Stem cell therapy for inherited metabolic disorders of the liver

Abstract

Modern medicine has conquered an enormous spectrum of health concerns, from the neonatal to the geriatric, the chronically ill to the acutely injured. Among the unmet challenges remaining in modern medicine are inborn disorders of metabolism within the liver. Such inherited metabolic disorders (IMDs) often leave an otherwise healthy individual with a crippling imbalance. As the principal regulator of the body's many metabolic pathways, malencoded hepatic enzymes can drastically disrupt homeostasis throughout the entire body. Severe phenotypes are usually detected within the first few days of life, and treatments range from palliative lifestyle modifications to aggressive surgical procedures. While orthotopic liver transplantation is the single last resort "cure" for these conditions, research during the past few years has brought new therapeutic technologies ever closer to the clinic. Stem cells, therapeutic viral vectors, or a combination thereof, are projected to be the next, best, and final cure for IMDs, which is well-reflected by this generation's research initiatives.

Figure 1. Potential material for liver cell therapy

Transplantable cells for the correction of liver metabolic disorders may be considered from among several differentiation states. These cell populations may be considered analogous to well characterized stages of liver development. Accessibility, expandability and suitability for genetic manipulation must be considered when selecting cells for therapeutic strategies.
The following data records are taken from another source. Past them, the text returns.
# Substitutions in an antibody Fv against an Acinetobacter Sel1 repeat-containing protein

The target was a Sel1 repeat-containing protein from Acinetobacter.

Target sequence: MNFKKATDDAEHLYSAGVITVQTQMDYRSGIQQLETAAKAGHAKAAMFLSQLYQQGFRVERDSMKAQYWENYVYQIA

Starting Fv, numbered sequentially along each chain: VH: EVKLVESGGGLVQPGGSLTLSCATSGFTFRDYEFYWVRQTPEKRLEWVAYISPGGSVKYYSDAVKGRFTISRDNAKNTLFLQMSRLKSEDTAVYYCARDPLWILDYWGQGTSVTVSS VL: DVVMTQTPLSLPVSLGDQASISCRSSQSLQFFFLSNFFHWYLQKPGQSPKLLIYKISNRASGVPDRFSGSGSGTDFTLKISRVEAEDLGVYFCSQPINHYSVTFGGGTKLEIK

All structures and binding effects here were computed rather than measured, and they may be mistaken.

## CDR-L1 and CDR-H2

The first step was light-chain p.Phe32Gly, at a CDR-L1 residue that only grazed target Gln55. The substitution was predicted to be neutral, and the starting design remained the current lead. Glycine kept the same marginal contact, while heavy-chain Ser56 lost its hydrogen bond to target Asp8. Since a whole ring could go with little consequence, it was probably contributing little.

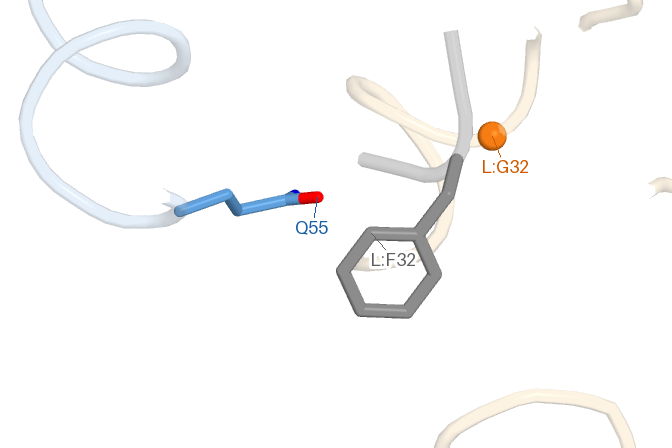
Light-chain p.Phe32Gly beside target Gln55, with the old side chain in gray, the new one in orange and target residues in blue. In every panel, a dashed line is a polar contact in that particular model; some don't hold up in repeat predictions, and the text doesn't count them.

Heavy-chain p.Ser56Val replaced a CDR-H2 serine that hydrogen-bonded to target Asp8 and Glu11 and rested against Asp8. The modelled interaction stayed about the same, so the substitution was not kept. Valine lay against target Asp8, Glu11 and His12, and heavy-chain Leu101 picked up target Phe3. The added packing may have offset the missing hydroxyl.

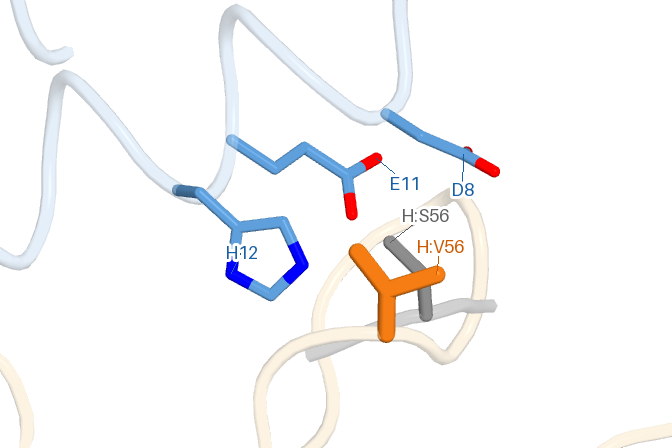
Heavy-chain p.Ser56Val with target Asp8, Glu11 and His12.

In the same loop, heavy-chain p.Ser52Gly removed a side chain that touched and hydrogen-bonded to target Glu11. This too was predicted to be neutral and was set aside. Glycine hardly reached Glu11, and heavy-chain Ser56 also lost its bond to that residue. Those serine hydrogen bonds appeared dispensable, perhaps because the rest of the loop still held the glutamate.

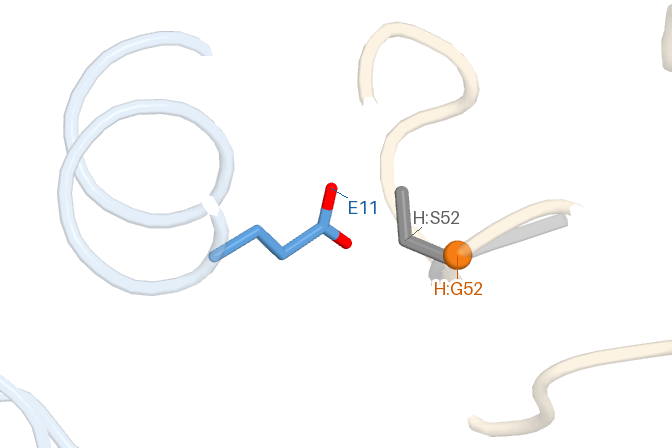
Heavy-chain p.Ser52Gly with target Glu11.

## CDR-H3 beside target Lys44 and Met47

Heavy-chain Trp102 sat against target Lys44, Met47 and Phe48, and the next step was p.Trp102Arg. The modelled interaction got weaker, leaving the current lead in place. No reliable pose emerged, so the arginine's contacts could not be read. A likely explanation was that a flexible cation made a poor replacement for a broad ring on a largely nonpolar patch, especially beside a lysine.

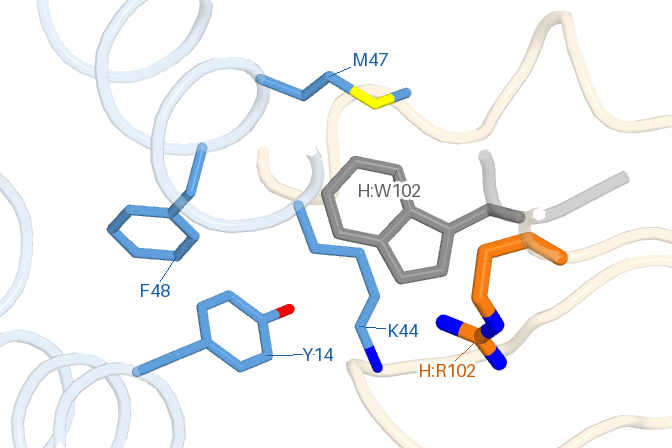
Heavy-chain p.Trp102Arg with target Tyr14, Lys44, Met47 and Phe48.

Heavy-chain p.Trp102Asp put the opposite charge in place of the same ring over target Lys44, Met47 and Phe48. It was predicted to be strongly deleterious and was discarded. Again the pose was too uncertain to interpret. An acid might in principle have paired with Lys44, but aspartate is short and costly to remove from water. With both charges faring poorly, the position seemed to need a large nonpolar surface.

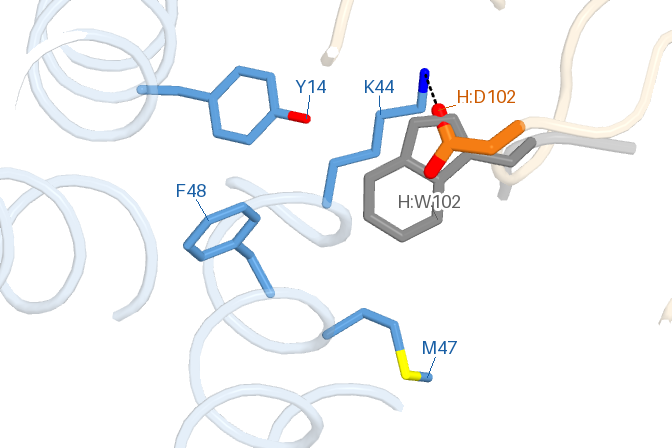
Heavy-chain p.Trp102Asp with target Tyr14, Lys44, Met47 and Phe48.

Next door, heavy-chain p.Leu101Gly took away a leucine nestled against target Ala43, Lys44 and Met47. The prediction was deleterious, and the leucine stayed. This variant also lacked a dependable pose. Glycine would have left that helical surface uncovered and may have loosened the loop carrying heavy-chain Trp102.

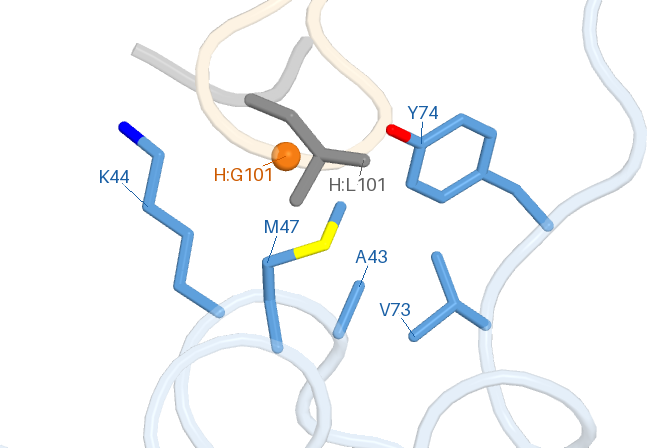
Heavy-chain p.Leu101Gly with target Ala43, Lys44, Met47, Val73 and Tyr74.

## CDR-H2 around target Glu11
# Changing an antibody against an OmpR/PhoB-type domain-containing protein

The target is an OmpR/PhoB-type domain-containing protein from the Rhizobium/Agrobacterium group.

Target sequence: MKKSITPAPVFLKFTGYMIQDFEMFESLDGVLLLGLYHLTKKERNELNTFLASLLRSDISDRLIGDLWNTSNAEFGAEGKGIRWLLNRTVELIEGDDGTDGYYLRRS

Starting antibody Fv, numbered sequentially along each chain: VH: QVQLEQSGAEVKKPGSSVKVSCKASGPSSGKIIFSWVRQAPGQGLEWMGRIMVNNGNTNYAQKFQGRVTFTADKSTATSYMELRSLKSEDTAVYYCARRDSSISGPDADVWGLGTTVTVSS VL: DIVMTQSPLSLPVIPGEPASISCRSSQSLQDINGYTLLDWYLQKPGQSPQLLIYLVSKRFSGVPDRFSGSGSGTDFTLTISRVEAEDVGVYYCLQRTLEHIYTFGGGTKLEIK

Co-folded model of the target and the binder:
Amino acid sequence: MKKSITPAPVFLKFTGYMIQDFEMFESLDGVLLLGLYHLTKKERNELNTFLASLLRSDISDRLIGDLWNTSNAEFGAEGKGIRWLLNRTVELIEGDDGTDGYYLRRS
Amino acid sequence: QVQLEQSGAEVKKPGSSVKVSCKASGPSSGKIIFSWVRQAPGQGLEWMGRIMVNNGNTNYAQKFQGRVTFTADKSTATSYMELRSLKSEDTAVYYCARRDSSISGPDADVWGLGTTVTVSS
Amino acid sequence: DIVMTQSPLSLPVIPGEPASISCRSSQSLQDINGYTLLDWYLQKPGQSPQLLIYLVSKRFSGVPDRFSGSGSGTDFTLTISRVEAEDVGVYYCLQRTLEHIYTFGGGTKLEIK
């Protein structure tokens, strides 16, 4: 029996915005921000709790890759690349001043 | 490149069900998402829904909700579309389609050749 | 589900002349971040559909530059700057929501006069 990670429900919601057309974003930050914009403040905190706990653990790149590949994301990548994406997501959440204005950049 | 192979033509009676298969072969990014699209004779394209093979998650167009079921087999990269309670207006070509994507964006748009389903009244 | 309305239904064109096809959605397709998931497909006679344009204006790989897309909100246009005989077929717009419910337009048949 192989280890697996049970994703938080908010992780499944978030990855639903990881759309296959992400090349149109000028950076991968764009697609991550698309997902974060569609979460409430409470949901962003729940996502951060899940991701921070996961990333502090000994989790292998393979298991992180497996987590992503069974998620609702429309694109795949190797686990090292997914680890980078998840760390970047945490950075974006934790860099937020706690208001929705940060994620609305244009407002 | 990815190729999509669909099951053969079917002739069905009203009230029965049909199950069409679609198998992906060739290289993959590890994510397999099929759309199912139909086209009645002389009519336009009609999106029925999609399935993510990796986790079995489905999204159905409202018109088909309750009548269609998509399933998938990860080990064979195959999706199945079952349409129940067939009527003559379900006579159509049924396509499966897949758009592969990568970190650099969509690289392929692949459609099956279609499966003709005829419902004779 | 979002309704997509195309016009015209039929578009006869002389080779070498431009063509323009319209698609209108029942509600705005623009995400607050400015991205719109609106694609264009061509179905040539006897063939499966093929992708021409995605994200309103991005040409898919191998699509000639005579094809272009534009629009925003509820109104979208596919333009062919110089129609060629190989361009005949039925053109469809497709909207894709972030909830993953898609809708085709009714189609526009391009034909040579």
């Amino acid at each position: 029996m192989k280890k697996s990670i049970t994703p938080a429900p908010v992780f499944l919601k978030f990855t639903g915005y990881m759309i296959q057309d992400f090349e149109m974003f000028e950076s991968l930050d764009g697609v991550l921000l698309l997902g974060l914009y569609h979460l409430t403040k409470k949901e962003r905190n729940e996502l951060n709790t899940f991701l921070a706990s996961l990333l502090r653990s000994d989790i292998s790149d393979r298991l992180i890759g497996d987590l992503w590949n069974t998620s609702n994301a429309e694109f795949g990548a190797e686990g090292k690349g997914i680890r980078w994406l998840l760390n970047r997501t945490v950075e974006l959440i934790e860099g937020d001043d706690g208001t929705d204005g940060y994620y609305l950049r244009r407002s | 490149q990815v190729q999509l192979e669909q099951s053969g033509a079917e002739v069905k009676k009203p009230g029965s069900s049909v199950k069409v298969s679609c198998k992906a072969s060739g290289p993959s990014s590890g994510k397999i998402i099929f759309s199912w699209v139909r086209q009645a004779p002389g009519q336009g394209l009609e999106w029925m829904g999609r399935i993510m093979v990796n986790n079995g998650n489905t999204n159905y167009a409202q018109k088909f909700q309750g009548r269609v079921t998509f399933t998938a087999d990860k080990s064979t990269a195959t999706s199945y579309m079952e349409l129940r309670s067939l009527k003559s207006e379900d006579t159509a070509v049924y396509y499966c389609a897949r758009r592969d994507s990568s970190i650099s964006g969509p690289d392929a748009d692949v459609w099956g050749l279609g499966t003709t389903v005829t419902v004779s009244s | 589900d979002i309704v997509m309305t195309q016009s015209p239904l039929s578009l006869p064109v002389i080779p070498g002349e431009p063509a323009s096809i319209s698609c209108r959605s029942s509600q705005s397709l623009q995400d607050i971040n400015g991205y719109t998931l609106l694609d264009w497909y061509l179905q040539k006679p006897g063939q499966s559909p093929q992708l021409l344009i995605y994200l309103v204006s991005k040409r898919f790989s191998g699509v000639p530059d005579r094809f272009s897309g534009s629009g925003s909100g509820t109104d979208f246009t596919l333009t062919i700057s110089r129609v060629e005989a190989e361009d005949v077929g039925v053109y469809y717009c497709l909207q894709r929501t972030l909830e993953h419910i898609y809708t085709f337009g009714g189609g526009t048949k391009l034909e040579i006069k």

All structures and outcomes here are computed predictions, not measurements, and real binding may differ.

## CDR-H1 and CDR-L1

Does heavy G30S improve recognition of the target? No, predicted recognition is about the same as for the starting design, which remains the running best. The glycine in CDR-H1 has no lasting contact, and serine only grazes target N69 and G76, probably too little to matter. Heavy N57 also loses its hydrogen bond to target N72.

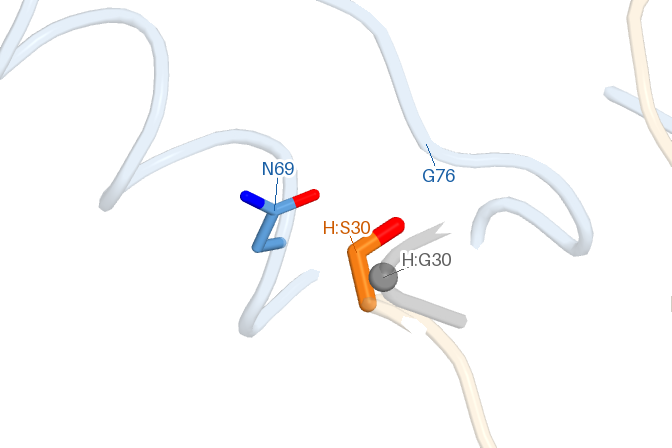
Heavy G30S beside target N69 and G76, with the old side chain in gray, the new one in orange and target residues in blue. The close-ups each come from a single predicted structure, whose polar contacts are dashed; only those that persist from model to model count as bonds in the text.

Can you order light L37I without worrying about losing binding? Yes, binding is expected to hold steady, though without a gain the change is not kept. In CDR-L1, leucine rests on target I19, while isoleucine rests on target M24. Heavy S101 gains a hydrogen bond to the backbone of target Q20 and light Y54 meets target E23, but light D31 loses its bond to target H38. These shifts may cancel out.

Figure 2. The curative approach to IMDs may evolve in many forms

Gene therapy could offer healthy copies of the corrupted gene directly to the patient via systemic infusion of a tissue-specific vector. Stem cell research is closing in on means to repopulate tissues from which a disease originates. For IMDs, transplantable stem cells will derive from a healthy allogenic donor, or from the patient, provided the cells are genetically corrected ex vivo.